Vergnügungssteuersatzung; Normenkontrollverfahren; Vergnügungssteuer; Ermächtigungsgrundlage; Verstoß gegen höherrangiges Recht

Bibliographie

Gericht
OVG Niedersachsen
Datum
08.06.1993
Aktenzeichen
9 K 570/92
Entscheidungsform
Urteil
Referenz
WKRS 1993, 13617
Entscheidungsname
[keine Angabe]
ECLI
ECLI:DE:OVGNI:1993:0608.9K570.92.0A

Verfahrensgang

nachfolgend
BVerwG - 22.03.1994 - AZ: BVerwG 8 NB 3/93

Tenor:

Der Antrag, § 9 der Vergnügungssteuersatzung der Stadt ... vom 5. Dezember 1985 in der Fassung vom 13. Juli 1989 für nichtig zu erklären, soweit für Geräte, mit denen Gewalttätigkeiten gegen Menschen dargestellt werden oder gegen Sachen, in denen sich Menschen zu befinden pflegen oder die eine Verherrlichung oder Verharmlosung des Krieges zum Gegenstand haben, ein Steuersatz von monatlich jeweils 600,-- DM festgesetzt ist, wird abgelehnt.

Die Antragstellerin trägt die Kosten des Verfahrens.

Tatbestand:

1

Die Antragstellerin betätigt sich im Gebiet der Antragsgegnerin als gewerbliche Automatenaufstellerin.

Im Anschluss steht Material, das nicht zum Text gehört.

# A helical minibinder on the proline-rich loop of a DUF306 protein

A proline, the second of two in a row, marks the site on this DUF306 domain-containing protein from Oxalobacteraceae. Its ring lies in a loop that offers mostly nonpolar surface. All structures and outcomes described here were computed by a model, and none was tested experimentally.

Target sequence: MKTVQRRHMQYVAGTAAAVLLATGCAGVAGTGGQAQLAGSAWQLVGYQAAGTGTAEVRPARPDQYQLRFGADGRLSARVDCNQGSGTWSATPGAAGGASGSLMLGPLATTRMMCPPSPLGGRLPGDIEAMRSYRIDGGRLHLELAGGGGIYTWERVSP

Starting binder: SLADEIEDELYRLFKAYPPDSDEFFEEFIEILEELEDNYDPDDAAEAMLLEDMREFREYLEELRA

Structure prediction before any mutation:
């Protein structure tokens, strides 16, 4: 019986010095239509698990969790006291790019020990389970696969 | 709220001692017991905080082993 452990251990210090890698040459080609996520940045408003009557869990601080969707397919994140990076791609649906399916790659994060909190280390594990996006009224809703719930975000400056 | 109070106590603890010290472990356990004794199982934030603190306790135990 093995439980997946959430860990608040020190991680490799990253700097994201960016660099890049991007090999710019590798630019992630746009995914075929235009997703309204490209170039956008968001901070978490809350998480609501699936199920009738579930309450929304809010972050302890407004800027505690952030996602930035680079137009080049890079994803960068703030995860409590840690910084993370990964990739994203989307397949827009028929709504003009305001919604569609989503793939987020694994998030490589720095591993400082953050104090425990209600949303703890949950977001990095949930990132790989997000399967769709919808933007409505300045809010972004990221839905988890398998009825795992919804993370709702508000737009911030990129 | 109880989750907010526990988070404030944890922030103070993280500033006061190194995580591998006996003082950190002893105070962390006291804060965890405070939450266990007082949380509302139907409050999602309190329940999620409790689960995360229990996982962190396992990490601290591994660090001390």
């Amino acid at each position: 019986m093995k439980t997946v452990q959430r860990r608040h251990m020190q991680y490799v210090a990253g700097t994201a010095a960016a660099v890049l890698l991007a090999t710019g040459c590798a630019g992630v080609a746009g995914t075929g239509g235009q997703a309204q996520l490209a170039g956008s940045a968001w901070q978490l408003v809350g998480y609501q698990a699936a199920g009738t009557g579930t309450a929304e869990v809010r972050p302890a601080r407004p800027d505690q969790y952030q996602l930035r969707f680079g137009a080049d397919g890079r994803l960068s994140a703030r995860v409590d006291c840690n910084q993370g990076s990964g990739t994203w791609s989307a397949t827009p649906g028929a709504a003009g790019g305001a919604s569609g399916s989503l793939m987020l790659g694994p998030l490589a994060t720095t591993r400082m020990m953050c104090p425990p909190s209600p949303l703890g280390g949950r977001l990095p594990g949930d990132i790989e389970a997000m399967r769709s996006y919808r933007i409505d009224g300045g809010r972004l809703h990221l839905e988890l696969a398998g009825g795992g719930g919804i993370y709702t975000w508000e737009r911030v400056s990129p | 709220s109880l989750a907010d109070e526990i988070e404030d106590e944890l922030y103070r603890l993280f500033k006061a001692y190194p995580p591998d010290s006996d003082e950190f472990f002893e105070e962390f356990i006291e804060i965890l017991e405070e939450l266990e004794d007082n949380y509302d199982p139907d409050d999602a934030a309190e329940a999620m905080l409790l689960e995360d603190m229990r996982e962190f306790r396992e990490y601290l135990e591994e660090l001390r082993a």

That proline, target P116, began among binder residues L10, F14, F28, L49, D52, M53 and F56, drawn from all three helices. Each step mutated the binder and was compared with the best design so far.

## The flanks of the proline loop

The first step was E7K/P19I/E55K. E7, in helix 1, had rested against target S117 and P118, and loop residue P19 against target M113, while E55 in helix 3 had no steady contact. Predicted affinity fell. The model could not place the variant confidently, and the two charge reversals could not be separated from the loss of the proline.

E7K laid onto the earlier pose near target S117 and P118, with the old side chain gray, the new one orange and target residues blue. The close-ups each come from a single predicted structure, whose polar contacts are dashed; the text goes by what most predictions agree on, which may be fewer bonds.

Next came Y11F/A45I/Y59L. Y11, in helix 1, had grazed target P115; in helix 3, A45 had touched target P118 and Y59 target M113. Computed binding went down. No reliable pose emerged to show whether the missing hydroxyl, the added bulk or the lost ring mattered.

Bei Antragstellung betrieb sie in einer Spielhalle unter anderem acht Geräte für Spiele mit Gewalt oder Krieg verherrlichendem Charakter (sogenannte "Killerautomaten"). Anfang 1993 hat sie die Geräte abgegeben. Für den Spielbetrieb wird sie von der Antragsgegnerin zur Vergnügungssteuer herangezogen. Mit ihrem Antrag wendet sie sich gegen die Besteuerung der "Killerautomaten".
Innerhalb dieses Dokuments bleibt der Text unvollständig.